The Automated Underwriting System
When a veteran comes to a lender their information will be processed by an AUS. This computer program is used for conventional loans, FHA loans and VA loans, and it allows for the lender to quickly assess whether the borrower’s current income and credit score will meet the standards put forth by the VA.
This streamlines the underwriting process, and tends to reduce the documentation requirements on applicants processed by an AUS. According to the VA, the level of reduced of documentation depends on the risk classification assigned. Borrowers who are approved or accepted by the AUS receive the following documentation reductions:
- No verification of rent
- No verification of ratios or credit worthiness
- No explanation for employment gaps if gaps are greater than 60 days
- No verification of employment if the borrower has been with the same employer for 1 year and W-2 Forms for 1 previous year have been collected
Veterans who are self-employed also receive documentation reductions in relation to their business.

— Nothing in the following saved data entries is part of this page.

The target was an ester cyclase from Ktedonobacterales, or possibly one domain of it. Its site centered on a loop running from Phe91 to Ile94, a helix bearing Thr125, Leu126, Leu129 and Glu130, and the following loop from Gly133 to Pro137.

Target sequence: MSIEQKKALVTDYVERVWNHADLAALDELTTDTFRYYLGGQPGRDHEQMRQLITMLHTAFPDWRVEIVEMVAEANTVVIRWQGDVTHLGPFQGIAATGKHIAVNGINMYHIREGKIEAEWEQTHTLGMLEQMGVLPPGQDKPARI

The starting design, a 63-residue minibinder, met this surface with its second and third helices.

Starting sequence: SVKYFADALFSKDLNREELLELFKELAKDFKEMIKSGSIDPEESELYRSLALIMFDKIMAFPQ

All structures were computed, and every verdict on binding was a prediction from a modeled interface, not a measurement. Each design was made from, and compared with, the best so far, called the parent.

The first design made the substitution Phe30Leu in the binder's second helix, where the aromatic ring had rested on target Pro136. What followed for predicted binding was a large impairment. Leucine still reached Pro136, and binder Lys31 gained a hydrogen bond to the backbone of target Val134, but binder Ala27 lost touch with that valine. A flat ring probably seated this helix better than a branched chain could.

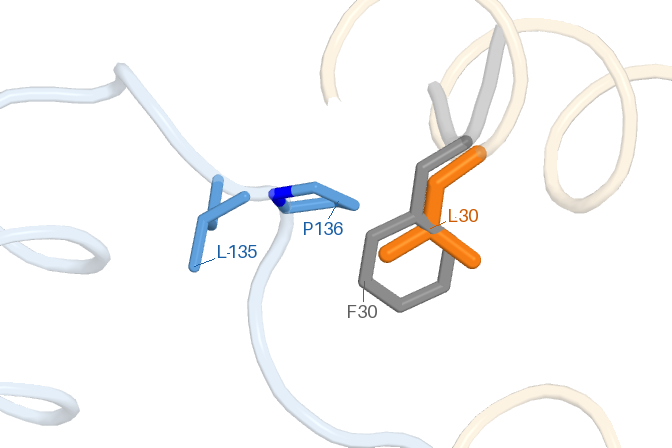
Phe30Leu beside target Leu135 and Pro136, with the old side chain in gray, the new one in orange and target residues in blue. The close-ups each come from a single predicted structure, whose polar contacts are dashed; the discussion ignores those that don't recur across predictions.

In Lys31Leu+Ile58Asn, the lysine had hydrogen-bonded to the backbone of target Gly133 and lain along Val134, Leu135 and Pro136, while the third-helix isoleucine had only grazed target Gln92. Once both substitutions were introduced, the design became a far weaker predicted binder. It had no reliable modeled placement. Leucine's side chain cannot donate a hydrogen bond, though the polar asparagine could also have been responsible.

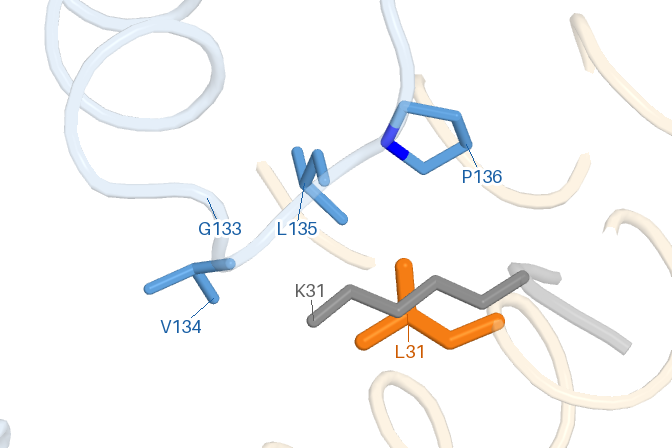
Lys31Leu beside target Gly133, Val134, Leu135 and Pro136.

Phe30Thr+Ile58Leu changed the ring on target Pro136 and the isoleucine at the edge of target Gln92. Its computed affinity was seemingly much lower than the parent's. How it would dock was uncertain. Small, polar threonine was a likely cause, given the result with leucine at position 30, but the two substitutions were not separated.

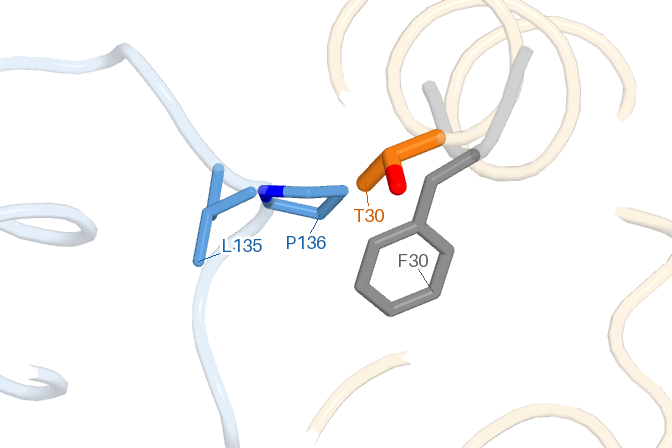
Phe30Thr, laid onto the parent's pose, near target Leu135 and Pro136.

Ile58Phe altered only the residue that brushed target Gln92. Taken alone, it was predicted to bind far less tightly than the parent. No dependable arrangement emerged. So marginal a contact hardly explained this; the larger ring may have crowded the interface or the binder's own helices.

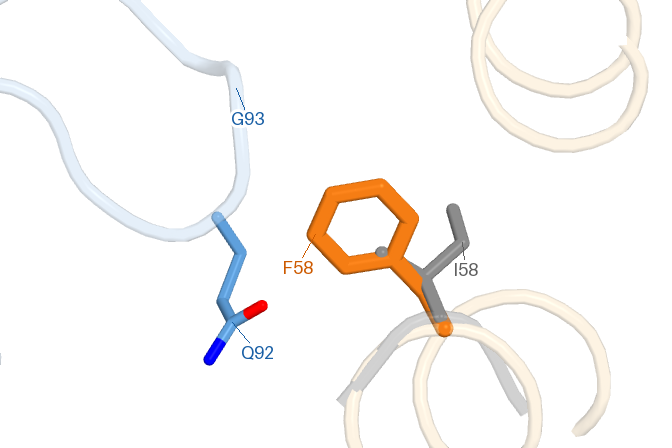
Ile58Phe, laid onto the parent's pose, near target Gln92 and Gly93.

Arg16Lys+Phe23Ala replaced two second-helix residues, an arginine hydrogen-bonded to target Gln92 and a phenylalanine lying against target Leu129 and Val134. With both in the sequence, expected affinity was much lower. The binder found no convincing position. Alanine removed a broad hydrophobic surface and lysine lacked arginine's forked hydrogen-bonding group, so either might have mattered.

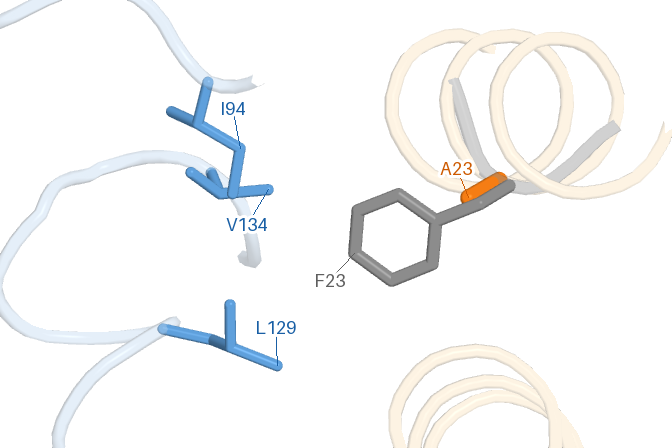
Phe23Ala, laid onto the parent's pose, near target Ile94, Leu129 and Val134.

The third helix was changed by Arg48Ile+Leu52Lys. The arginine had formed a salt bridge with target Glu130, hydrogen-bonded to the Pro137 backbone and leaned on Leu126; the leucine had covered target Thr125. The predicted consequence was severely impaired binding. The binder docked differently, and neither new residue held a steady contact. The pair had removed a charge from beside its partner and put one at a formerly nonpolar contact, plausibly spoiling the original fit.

This reduction of documentation means veterans who have nurtured a healthy credit score and have a sound fiscal history will have an easier time maneuvering the VA loan.
But the AUS doesn’t accept all prospective borrowers. The AUS will usually reject a candidate for the following reasons:
- A lack of credit depth or history
- A bankruptcy in the last 24 months
- Default or delinquency on federal debt
- Late mortgage payments
- Foreclosure, short sale or deed-in-lieu of foreclosure.

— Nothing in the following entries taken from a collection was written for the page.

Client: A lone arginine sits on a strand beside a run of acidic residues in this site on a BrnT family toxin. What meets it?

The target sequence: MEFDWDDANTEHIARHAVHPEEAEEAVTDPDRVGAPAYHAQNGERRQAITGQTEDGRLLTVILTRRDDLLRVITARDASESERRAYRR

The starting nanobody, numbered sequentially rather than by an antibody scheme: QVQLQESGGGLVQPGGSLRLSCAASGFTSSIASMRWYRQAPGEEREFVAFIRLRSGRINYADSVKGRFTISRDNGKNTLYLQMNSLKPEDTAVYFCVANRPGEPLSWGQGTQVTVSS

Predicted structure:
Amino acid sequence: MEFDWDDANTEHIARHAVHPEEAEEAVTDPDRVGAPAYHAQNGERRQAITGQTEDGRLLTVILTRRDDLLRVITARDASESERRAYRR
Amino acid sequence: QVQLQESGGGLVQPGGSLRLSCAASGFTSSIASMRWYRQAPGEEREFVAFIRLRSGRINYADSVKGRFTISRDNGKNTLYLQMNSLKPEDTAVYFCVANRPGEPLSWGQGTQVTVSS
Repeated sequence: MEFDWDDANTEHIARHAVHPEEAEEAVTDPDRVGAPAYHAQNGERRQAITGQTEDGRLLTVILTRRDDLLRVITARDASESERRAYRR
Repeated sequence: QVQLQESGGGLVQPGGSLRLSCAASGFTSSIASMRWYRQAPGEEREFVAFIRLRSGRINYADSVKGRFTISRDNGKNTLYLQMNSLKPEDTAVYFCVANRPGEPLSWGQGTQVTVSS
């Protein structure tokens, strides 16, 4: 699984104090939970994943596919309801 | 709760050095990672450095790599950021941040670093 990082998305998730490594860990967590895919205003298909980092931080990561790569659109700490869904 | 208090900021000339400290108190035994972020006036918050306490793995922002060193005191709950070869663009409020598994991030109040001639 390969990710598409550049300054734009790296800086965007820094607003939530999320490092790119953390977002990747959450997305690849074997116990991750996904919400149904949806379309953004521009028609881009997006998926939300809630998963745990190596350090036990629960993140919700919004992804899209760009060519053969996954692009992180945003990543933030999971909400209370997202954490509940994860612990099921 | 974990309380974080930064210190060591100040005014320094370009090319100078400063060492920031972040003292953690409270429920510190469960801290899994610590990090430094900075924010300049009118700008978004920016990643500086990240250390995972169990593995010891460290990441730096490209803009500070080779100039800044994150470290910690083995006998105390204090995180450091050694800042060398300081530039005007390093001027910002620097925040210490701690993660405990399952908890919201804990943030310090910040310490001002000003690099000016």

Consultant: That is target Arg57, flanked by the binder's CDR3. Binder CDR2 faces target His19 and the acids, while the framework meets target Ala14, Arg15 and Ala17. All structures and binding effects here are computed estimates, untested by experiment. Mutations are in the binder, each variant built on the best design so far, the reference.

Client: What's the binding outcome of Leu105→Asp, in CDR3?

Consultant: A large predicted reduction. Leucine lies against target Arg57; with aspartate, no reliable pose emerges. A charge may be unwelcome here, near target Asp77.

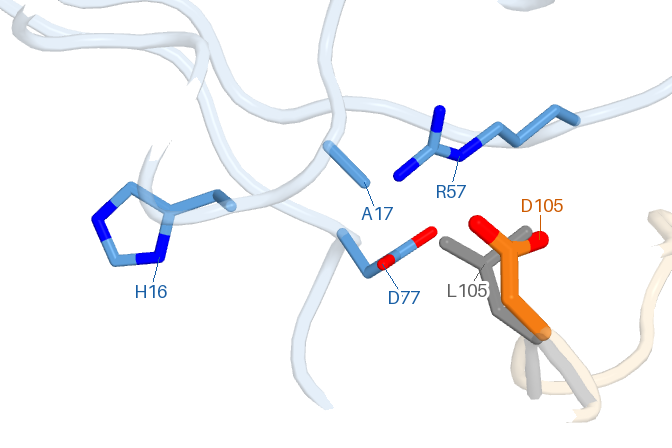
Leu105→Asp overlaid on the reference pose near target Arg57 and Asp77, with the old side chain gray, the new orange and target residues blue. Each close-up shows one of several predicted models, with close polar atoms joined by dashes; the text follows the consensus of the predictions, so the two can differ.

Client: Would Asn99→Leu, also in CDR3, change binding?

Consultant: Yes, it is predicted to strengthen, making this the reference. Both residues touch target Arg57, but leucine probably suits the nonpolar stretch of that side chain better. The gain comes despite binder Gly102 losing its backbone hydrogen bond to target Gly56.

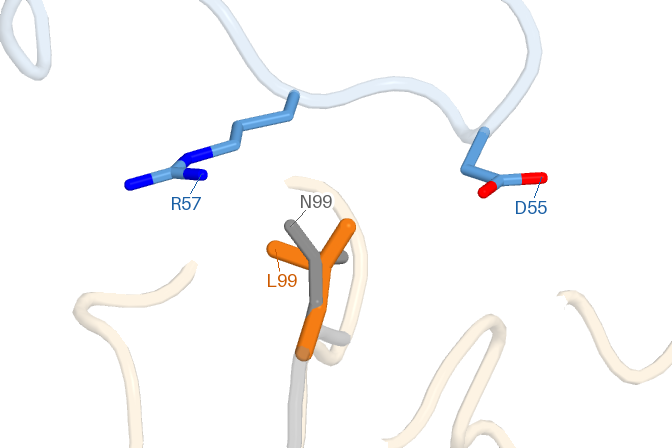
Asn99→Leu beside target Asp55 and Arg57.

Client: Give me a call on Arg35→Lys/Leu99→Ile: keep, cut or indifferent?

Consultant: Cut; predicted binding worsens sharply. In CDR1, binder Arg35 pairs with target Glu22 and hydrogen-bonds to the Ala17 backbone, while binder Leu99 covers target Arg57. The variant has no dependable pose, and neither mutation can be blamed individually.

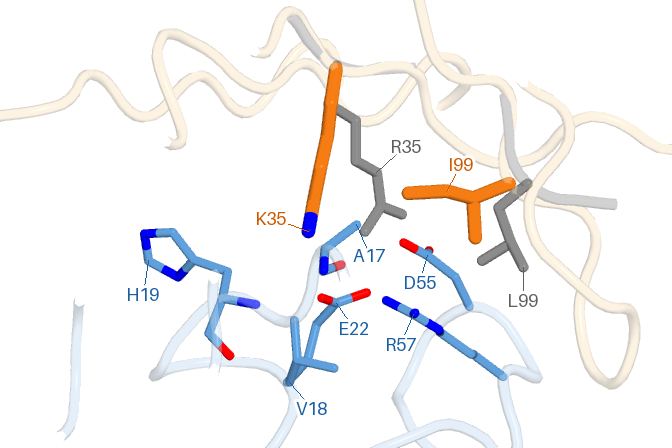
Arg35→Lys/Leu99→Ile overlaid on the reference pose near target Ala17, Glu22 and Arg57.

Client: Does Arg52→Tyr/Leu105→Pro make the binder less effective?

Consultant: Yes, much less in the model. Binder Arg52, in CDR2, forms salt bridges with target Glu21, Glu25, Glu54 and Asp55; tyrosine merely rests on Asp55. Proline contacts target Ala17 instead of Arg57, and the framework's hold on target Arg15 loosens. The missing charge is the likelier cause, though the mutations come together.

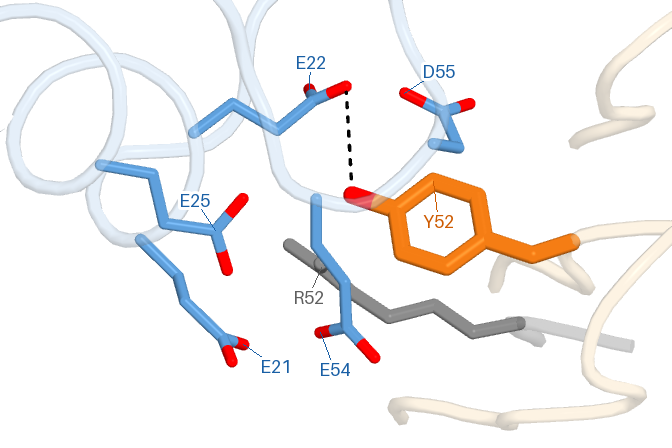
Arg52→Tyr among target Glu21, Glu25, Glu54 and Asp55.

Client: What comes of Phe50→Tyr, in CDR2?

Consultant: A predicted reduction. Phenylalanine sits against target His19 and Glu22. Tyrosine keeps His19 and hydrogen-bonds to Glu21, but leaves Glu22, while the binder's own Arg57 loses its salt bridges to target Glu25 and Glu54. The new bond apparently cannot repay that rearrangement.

However, veterans who don’t meet the underwriting standards of the AUS still have a chance of getting a VA home loan. These vets will need to have a manual underwriting performed on their application.

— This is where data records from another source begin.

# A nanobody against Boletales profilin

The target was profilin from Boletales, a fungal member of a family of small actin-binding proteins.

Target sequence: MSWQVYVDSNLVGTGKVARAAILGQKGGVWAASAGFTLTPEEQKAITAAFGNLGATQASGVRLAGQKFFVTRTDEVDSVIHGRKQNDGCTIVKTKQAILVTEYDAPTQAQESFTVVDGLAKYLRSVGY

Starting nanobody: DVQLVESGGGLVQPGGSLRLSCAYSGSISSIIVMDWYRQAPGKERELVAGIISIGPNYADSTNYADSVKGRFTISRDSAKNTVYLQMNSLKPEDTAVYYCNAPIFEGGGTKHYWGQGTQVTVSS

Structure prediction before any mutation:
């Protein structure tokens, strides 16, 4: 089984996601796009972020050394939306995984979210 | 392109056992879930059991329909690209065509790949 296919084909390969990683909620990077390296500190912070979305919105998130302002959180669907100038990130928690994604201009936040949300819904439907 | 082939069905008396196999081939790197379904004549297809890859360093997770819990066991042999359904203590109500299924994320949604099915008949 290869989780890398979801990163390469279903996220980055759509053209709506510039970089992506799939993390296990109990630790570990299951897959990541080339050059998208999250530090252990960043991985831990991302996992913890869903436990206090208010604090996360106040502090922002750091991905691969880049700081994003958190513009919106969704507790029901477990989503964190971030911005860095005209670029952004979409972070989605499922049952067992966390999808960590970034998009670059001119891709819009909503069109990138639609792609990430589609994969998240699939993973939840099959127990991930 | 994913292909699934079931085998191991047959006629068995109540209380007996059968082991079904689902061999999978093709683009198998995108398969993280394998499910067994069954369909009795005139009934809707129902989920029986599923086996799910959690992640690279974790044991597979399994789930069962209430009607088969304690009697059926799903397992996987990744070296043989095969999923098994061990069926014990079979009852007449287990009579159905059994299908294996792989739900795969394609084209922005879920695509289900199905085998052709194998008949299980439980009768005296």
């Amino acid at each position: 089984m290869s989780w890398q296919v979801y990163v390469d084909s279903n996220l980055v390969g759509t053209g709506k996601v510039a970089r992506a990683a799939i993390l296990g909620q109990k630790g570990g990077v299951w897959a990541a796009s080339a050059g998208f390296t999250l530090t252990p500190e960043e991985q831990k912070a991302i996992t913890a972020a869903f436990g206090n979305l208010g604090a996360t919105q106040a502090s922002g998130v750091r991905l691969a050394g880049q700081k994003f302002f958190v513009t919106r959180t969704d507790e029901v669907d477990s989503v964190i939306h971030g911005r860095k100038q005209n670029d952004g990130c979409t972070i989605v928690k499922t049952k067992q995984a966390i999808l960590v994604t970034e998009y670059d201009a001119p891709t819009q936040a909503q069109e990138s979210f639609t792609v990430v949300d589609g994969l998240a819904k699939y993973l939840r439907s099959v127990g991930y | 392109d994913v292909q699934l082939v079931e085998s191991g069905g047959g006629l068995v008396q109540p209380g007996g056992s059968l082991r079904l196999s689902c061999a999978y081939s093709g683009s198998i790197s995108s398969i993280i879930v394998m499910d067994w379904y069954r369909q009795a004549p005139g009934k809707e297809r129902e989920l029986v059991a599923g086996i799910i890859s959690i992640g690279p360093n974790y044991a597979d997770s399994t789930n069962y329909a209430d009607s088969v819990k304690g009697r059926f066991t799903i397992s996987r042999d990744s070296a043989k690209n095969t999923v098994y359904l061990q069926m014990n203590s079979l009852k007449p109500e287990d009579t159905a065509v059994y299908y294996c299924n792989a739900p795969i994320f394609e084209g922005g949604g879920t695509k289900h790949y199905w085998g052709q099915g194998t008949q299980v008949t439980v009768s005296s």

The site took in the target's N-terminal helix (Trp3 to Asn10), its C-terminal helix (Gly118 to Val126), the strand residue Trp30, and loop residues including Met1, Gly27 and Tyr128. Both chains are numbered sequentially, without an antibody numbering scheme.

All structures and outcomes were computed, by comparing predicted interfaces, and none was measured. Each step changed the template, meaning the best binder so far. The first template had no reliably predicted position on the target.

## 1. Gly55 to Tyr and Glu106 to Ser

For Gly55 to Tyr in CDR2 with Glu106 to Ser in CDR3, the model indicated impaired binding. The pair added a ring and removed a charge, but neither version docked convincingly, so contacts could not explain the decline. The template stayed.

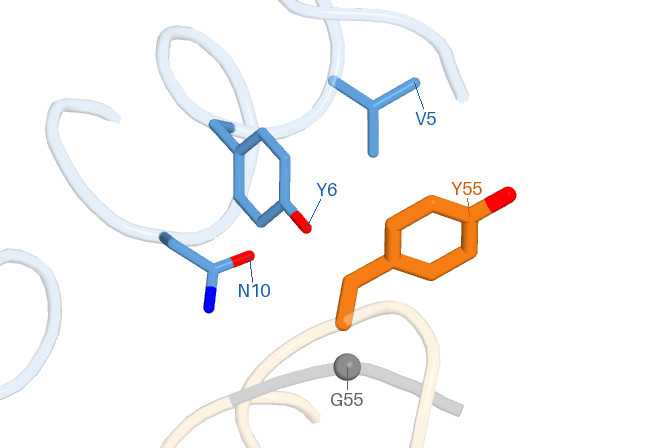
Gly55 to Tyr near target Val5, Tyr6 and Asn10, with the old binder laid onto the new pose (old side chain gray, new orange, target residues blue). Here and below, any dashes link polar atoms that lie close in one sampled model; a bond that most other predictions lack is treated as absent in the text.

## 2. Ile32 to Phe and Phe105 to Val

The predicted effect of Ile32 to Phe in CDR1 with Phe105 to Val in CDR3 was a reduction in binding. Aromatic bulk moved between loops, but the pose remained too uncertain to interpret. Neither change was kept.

Manual VA Loan Underwriting
Lenders are responsible for evaluating each VA loan applicant, so it is very important that each borrower be financially prepared to purchase a home. Manual underwriting entails having a human underwriter look over a VA loan applicant’s financial history more thoroughly.
The manual underwriter won’t immediately reject an applicant for foreclosures, late payments, defaults, bankruptcy, lack of credit depth etc. Instead, the underwriter will crunch the numbers and see if a VA loan is an option for the prospective borrower. Unfortunately, manual underwriting comes with tighter requirements on things like debt-to-income (DTI) ratio, residual income, derogatory credit, financial documentation and more.
Borrowers who have faced financial difficulties in the past need to be prepared for a manual underwrite. It’s important to note that unlike other factors a poor credit history alone is cause for disapproving a VA loan. This means the borrower needs to improve their credit score and prove their ability to take on future debt.